How to complete this task - Provide again, from the entries below, every line from the one containing "A binder at" through the one containing "Structure prediction before", exactly as written, and no other line.

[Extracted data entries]

——

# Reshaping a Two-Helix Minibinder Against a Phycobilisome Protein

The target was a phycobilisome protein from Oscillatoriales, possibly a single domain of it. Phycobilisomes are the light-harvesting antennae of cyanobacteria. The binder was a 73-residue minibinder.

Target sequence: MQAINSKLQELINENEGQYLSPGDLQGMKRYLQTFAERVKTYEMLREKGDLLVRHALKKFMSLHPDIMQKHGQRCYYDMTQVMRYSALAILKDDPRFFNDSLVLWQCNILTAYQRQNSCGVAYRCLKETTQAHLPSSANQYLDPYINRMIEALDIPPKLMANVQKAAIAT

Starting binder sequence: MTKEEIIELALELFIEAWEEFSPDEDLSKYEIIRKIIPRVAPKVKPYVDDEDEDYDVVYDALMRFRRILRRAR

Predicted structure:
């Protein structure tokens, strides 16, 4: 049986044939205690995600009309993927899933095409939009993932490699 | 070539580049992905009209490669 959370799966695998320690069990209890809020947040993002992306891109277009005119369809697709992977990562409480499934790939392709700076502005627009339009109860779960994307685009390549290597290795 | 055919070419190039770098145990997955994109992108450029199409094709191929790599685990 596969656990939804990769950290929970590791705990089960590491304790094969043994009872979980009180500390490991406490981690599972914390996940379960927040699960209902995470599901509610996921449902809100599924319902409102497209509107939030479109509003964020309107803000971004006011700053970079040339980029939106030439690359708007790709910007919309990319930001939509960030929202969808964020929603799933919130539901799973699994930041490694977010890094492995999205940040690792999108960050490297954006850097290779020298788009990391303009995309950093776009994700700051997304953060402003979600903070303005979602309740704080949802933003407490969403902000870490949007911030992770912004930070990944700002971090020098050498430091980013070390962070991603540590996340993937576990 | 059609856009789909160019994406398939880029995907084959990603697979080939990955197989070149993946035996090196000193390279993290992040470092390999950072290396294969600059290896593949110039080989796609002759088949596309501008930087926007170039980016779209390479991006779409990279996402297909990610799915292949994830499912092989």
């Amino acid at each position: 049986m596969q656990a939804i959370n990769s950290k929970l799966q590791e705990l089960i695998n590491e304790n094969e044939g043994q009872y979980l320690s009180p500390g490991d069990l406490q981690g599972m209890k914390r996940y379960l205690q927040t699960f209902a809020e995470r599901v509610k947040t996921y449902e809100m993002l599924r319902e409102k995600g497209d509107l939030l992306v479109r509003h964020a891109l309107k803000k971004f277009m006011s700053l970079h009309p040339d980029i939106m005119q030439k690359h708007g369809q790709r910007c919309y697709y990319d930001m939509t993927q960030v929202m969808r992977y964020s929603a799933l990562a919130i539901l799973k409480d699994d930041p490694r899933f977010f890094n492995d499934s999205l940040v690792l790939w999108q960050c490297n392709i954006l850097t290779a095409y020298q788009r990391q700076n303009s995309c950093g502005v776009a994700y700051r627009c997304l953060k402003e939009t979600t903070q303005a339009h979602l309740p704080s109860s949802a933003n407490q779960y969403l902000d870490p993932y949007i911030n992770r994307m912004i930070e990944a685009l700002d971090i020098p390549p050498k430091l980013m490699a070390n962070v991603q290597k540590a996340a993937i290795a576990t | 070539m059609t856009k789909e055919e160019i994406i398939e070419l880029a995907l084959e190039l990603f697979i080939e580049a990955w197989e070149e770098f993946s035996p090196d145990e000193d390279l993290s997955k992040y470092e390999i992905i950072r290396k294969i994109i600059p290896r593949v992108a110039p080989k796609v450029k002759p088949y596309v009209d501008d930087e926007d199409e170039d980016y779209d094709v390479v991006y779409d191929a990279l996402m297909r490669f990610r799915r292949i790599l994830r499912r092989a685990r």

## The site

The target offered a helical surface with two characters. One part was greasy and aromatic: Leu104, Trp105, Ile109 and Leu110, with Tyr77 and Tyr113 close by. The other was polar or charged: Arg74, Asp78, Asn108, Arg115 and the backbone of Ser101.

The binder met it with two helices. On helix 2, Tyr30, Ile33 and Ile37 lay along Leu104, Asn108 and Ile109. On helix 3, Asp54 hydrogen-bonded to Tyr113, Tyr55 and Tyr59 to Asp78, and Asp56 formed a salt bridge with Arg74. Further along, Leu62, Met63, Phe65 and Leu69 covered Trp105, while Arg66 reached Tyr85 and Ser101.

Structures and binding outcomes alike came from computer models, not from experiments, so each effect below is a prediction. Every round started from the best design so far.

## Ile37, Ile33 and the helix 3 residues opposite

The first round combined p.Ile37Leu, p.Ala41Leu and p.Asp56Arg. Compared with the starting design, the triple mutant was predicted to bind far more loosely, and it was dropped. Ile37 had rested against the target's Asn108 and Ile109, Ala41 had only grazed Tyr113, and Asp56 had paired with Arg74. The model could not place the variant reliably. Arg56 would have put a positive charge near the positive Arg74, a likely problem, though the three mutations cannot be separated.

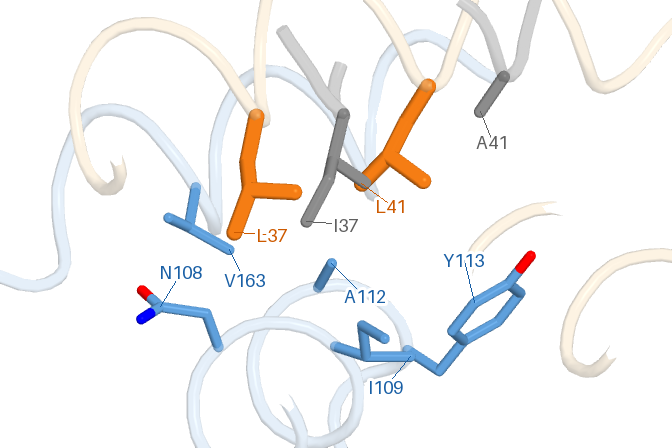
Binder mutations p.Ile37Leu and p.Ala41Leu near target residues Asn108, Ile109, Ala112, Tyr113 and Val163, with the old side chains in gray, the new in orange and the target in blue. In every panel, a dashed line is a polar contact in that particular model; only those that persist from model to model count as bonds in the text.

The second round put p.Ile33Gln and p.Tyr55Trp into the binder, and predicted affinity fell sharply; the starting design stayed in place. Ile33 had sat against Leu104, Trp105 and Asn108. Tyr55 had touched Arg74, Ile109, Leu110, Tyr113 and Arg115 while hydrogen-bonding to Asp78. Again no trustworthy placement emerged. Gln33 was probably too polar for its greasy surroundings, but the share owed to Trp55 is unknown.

——

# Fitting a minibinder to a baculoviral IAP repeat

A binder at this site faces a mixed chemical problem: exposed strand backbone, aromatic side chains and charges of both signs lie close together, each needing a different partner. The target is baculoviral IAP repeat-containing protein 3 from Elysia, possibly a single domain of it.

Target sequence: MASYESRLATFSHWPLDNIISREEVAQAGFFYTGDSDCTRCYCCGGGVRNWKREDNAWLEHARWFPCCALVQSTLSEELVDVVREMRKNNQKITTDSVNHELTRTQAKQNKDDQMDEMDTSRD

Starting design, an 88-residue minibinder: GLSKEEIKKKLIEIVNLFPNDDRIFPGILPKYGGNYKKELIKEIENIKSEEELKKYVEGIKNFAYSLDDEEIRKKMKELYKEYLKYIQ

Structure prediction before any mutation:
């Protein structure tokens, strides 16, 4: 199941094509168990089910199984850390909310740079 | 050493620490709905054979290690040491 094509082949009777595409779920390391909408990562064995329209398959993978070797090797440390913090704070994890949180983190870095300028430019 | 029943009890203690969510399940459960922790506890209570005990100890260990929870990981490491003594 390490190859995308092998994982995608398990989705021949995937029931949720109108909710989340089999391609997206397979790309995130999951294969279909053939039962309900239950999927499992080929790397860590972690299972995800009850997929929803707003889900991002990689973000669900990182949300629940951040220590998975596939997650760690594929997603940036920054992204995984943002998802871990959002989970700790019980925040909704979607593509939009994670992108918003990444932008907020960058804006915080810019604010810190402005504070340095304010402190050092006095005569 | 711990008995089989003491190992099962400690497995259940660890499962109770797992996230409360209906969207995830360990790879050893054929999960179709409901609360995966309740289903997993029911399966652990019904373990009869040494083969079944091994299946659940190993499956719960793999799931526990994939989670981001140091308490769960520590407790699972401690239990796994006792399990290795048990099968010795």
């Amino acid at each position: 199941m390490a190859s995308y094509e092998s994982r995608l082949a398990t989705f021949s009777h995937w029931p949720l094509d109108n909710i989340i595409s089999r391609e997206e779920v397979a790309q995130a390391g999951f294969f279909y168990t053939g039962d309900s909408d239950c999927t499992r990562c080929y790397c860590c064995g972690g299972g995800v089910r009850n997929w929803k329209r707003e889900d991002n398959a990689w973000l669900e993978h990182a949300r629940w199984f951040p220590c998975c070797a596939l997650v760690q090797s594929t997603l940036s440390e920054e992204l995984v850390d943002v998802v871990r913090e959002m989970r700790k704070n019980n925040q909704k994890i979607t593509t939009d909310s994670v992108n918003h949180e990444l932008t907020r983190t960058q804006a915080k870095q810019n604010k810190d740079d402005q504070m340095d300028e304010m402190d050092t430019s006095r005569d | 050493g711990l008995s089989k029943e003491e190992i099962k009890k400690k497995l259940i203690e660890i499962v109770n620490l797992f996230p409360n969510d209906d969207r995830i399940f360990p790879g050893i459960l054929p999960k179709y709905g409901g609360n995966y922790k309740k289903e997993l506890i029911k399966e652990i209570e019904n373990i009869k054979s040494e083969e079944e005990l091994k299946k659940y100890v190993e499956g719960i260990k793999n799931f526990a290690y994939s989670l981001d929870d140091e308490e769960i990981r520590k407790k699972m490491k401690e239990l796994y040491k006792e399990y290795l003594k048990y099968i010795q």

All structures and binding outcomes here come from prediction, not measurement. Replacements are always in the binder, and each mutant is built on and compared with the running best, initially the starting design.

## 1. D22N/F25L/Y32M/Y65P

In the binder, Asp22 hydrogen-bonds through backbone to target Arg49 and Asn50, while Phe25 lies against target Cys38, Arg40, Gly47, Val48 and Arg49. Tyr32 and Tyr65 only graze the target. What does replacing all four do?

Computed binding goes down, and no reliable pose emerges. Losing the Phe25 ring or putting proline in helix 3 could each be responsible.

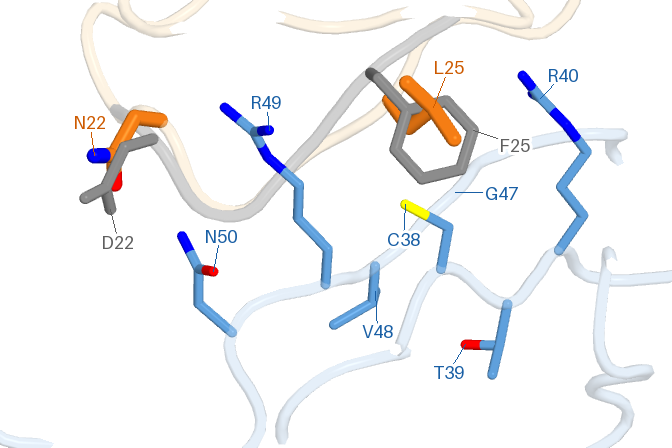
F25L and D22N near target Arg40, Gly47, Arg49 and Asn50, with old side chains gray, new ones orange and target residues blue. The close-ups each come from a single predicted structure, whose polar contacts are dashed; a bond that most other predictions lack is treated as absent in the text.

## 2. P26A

——

Response -
A binder at this site faces a mixed chemical problem: exposed strand backbone, aromatic side chains and charges of both signs lie close together, each needing a different partner. The target is baculoviral IAP repeat-containing protein 3 from Elysia, possibly a single domain of it.

Target sequence: MASYESRLATFSHWPLDNIISREEVAQAGFFYTGDSDCTRCYCCGGGVRNWKREDNAWLEHARWFPCCALVQSTLSEELVDVVREMRKNNQKITTDSVNHELTRTQAKQNKDDQMDEMDTSRD

Starting design, an 88-residue minibinder: GLSKEEIKKKLIEIVNLFPNDDRIFPGILPKYGGNYKKELIKEIENIKSEEELKKYVEGIKNFAYSLDDEEIRKKMKELYKEYLKYIQ

Structure prediction before any mutation:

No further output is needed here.